Saturday, 6 April 2013

2013 - 6th April 2013 – Glen App Circular

6 April Glen App Circular  Report by Richard Kay
 Twenty-five ramblers met at the entrance to Dupin Farm, just off the A77 in the upper reaches of Glen App.  Thanks to the farmer they were able to park their cars each side of the track and away from the main road.  The sun shone brilliantly from a clear blue sky and the fierce easterly wind had moderated to a gentle breeze.  Although there were still remnants of snow scattered around the hills it seemed that spring might finally be arriving.
 I drove Cath and Thomas to Stranraer where we met other walkers, including Rachel and Catherine who came with us in my car to Dupin Farm, in Glenapp.  There were 25 of us in all, the others being Allan (who led the walk), Ken (back-up), John, Peter, Audrey, Irene, Duncan, Jimmy, Mary McC, Graham, Alison, a language teacher who walked with us once before, David Pride, Jim, Christine, Richard, Andrea, little Mary, Carl, Hilary and a new walker, Robin.  Allan gave a short description of the walk and we set off, in sunshine.

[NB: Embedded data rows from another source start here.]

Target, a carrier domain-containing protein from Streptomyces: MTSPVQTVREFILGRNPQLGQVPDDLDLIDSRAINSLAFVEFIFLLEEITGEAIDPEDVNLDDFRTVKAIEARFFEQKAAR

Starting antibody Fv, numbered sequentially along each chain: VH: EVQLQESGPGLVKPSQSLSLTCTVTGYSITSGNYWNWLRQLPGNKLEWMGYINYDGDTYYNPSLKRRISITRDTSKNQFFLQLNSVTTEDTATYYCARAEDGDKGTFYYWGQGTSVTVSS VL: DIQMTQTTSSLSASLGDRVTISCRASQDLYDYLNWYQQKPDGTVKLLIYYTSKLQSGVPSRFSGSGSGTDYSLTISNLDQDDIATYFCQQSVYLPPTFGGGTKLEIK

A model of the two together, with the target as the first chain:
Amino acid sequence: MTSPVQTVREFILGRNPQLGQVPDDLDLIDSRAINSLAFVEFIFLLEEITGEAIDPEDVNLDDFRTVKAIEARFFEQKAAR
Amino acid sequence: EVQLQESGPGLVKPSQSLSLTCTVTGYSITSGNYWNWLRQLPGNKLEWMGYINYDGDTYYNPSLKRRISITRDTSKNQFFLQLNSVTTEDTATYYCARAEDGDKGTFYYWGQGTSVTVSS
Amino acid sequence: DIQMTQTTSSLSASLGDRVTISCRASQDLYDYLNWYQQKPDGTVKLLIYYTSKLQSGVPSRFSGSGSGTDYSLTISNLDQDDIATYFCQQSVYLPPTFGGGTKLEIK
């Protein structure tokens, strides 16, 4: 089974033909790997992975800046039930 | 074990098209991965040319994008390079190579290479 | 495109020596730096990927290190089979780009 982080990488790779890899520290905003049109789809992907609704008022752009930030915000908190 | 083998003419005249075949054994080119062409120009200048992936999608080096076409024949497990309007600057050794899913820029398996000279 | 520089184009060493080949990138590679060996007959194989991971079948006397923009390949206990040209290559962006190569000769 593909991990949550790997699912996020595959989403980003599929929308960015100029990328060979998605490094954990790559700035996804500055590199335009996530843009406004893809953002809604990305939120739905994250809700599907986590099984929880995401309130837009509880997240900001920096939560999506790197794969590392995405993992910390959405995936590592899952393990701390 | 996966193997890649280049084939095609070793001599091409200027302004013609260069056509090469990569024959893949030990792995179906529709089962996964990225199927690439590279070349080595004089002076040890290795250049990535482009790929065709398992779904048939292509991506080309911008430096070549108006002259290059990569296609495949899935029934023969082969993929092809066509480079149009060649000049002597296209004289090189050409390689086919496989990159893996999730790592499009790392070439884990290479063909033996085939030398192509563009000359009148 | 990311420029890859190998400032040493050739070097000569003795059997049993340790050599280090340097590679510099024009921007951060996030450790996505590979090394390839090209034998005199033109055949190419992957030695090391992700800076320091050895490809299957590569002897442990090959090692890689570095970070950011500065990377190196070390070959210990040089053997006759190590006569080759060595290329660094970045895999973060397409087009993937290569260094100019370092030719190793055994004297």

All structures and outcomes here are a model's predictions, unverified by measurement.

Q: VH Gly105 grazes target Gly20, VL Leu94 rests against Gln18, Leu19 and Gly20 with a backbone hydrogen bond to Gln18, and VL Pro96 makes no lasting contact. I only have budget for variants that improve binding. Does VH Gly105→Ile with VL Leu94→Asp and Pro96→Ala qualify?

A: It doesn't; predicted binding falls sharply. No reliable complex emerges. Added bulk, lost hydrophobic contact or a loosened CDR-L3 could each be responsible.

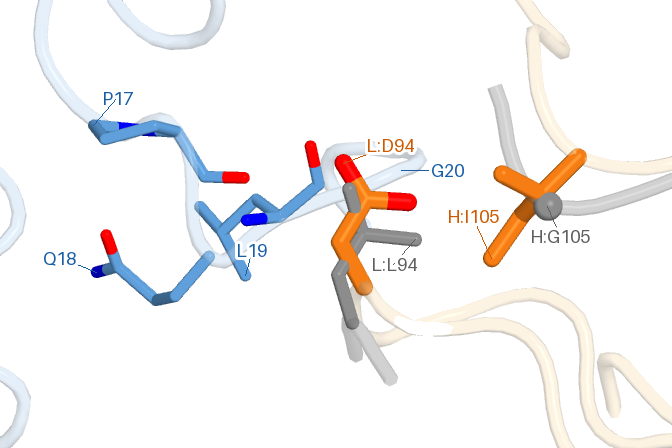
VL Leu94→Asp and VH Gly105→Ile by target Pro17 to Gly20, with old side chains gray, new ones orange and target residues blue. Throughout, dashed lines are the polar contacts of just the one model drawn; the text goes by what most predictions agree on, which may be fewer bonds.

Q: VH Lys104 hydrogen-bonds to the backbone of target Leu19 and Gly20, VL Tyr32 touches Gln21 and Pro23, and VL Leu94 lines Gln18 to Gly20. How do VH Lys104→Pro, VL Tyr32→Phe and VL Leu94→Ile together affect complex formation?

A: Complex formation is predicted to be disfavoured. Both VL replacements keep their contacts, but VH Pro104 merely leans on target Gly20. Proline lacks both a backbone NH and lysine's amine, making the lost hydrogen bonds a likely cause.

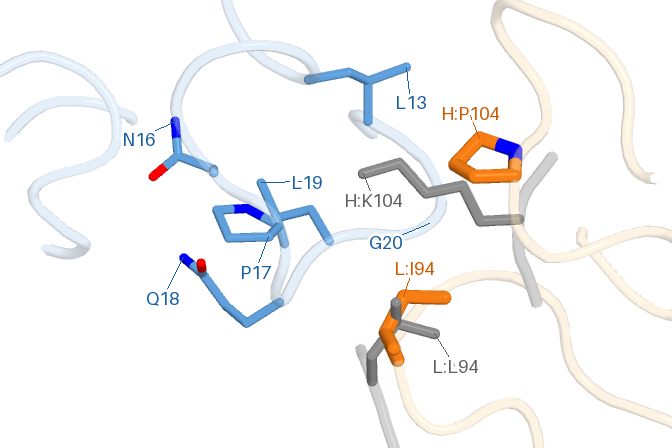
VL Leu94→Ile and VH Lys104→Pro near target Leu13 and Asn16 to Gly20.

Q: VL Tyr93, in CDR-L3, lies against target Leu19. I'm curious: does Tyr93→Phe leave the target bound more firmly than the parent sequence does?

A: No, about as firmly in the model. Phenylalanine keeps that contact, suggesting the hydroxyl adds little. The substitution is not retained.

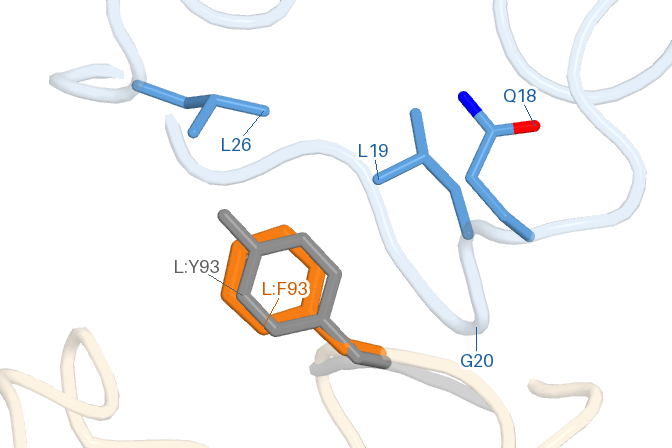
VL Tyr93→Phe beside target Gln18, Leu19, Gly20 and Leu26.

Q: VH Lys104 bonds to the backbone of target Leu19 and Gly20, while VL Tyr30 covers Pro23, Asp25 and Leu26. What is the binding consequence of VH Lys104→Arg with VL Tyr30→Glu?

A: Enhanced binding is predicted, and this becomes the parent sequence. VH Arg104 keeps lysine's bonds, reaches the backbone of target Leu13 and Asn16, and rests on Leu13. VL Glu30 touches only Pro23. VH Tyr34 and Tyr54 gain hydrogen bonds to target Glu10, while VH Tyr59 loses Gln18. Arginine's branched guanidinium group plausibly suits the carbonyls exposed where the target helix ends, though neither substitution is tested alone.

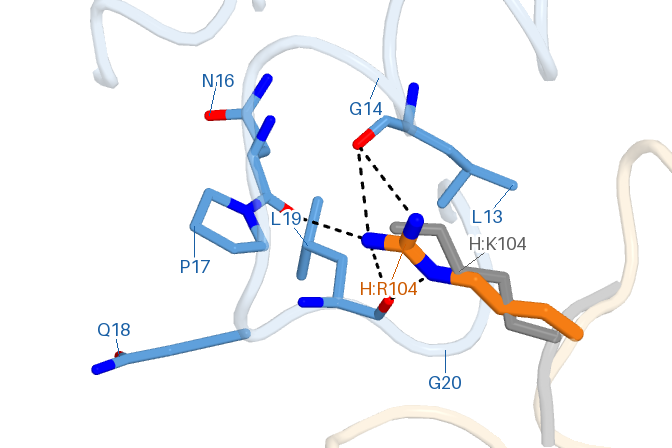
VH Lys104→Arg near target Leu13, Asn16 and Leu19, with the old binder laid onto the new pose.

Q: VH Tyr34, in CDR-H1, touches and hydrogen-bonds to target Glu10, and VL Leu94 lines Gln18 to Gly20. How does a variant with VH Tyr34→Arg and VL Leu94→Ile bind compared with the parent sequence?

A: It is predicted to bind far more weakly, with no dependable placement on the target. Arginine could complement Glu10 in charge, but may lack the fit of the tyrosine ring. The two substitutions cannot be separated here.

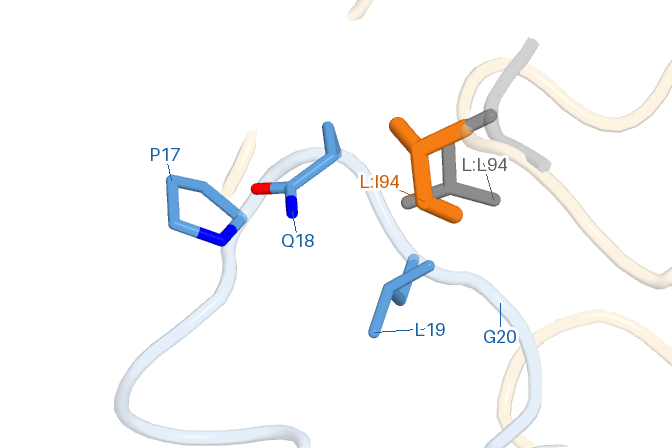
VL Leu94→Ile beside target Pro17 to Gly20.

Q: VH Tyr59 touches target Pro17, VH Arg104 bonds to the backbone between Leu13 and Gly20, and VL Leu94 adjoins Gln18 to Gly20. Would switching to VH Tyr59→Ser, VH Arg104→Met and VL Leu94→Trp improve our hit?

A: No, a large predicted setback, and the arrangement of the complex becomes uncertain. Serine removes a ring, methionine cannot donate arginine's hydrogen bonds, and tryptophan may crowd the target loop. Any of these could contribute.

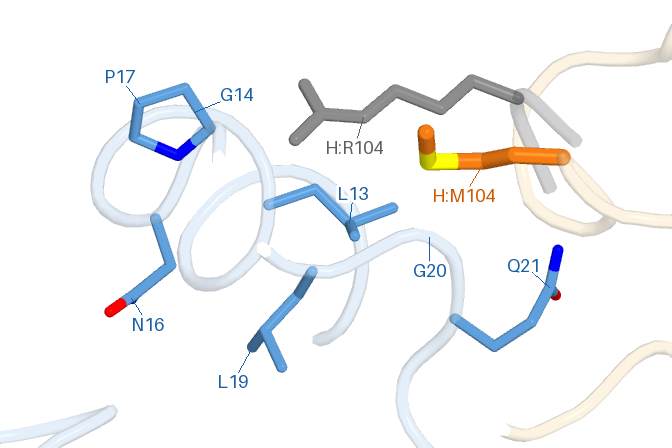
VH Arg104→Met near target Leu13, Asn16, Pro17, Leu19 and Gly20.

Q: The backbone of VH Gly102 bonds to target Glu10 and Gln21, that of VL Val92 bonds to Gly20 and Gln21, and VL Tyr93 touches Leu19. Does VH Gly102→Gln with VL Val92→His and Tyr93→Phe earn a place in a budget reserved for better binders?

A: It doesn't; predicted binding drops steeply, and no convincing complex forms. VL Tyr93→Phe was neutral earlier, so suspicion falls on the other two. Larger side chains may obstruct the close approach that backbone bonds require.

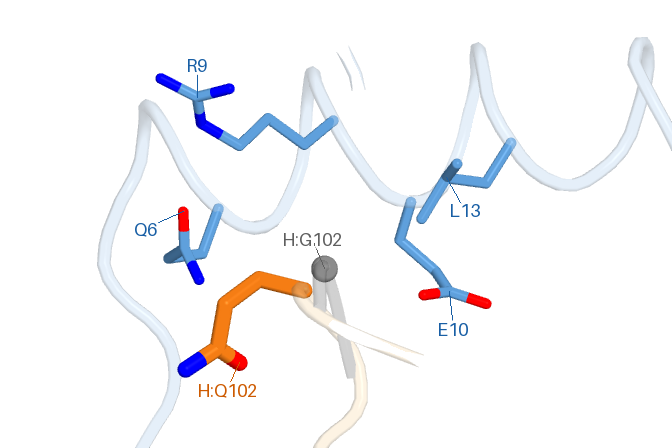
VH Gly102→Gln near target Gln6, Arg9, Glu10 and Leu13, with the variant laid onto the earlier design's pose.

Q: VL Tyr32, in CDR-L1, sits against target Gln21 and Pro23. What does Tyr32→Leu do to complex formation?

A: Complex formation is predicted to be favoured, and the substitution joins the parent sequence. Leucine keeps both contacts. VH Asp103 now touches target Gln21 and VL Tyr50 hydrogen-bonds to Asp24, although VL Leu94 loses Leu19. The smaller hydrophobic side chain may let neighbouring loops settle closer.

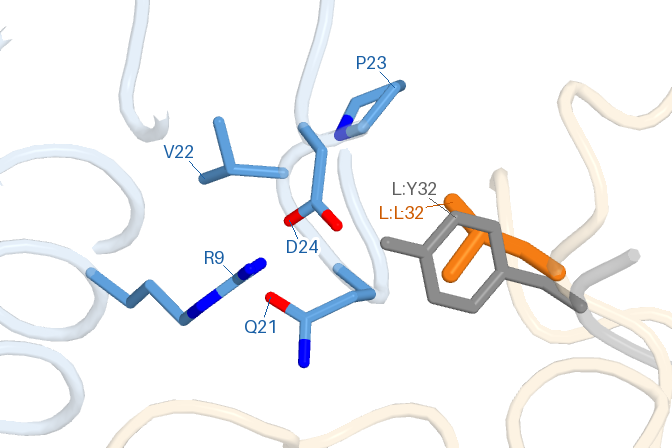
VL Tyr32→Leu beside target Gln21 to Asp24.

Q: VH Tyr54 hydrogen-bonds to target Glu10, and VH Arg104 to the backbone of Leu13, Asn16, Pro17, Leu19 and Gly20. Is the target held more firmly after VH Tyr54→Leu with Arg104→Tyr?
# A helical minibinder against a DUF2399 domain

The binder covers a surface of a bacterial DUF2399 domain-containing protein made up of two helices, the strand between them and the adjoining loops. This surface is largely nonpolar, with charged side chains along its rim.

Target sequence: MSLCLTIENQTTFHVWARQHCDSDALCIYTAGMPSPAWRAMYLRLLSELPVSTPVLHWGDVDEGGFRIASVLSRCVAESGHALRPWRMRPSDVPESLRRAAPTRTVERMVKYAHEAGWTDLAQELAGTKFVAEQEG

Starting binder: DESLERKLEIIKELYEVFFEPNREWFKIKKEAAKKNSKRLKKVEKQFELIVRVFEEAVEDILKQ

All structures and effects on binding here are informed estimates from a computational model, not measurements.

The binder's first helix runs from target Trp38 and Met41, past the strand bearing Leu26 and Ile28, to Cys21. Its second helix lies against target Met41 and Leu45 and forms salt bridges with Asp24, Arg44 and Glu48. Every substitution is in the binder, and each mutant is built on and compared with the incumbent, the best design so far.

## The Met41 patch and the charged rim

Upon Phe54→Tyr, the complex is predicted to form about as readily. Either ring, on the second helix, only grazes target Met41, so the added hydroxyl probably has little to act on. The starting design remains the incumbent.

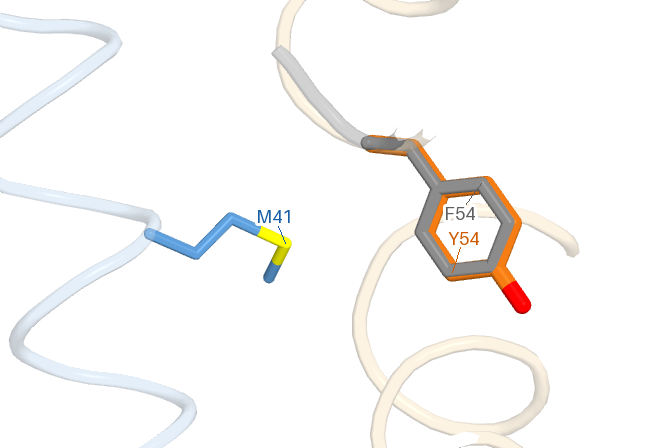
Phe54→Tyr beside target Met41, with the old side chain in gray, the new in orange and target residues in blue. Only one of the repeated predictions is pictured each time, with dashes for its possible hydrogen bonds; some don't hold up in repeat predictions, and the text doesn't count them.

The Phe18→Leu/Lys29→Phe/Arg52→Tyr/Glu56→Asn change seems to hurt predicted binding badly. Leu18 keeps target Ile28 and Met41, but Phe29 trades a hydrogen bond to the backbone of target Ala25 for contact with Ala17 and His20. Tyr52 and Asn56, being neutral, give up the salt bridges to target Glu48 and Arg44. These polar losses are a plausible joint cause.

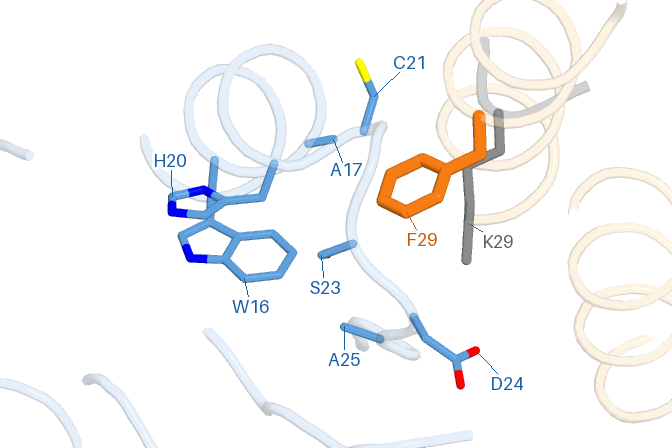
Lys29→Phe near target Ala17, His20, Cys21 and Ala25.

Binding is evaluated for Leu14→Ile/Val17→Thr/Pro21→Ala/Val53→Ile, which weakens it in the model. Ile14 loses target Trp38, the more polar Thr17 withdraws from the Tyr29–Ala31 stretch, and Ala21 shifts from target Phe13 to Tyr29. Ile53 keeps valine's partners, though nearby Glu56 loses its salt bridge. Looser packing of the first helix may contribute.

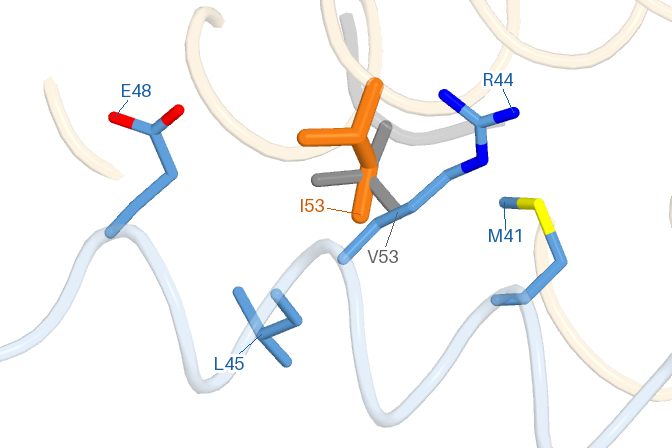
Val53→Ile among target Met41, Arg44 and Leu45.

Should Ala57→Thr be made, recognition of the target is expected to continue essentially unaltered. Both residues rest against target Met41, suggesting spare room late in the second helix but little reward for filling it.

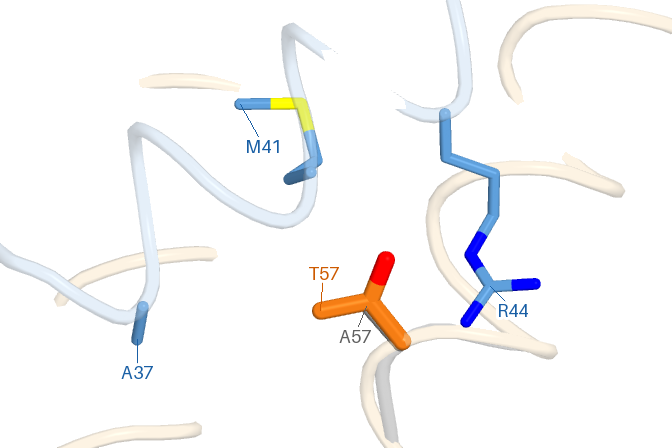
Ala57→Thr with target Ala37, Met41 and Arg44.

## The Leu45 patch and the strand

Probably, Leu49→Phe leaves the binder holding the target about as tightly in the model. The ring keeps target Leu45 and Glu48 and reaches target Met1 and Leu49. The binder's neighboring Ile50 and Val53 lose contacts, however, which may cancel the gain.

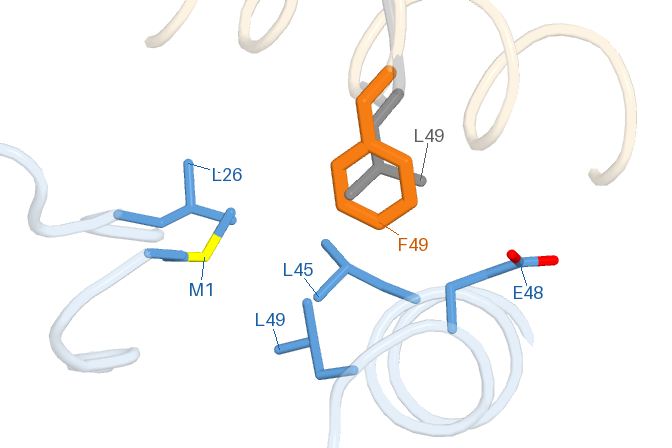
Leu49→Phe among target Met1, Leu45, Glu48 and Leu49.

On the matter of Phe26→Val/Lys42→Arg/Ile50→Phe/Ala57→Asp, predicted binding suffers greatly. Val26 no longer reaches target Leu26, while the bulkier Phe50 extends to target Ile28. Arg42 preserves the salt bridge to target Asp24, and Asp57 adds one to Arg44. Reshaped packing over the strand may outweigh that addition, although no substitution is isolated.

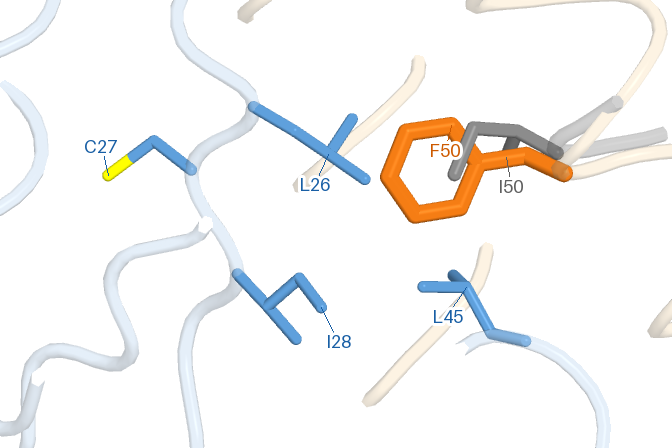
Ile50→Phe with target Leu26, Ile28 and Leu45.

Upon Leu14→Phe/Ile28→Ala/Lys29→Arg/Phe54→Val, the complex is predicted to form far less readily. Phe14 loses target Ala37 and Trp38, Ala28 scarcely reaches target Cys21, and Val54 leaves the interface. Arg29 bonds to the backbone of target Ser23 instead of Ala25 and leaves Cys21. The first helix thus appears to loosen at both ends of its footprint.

 The group set off past the farm and up the forest road which climbed the steep sides of the glen to reach the woodland.  They were relieved when the slope eventually levelled off and the road turned south-eastwards through the forest around Muillbane Hill.  A few geese took off over their heads, honking loudly and most of the walkers took a short diversion to view a duck pond which had been constructed in the forest.  A pair of Greylag Geese were practising sedate synchronised swimming on the peaty water unfazed by the appearance of the brightly clad ramblers.

 The ramblers returned to the road and followed it through the forest and out onto the open moorland below Drumdowns.  Sunshine through the trees brightened the forested section of the walk and we soon reached open moorland where remnants of snow still lay beside a fence.  I have no idea what Jim was trying write but I bet whatever it was has gone now!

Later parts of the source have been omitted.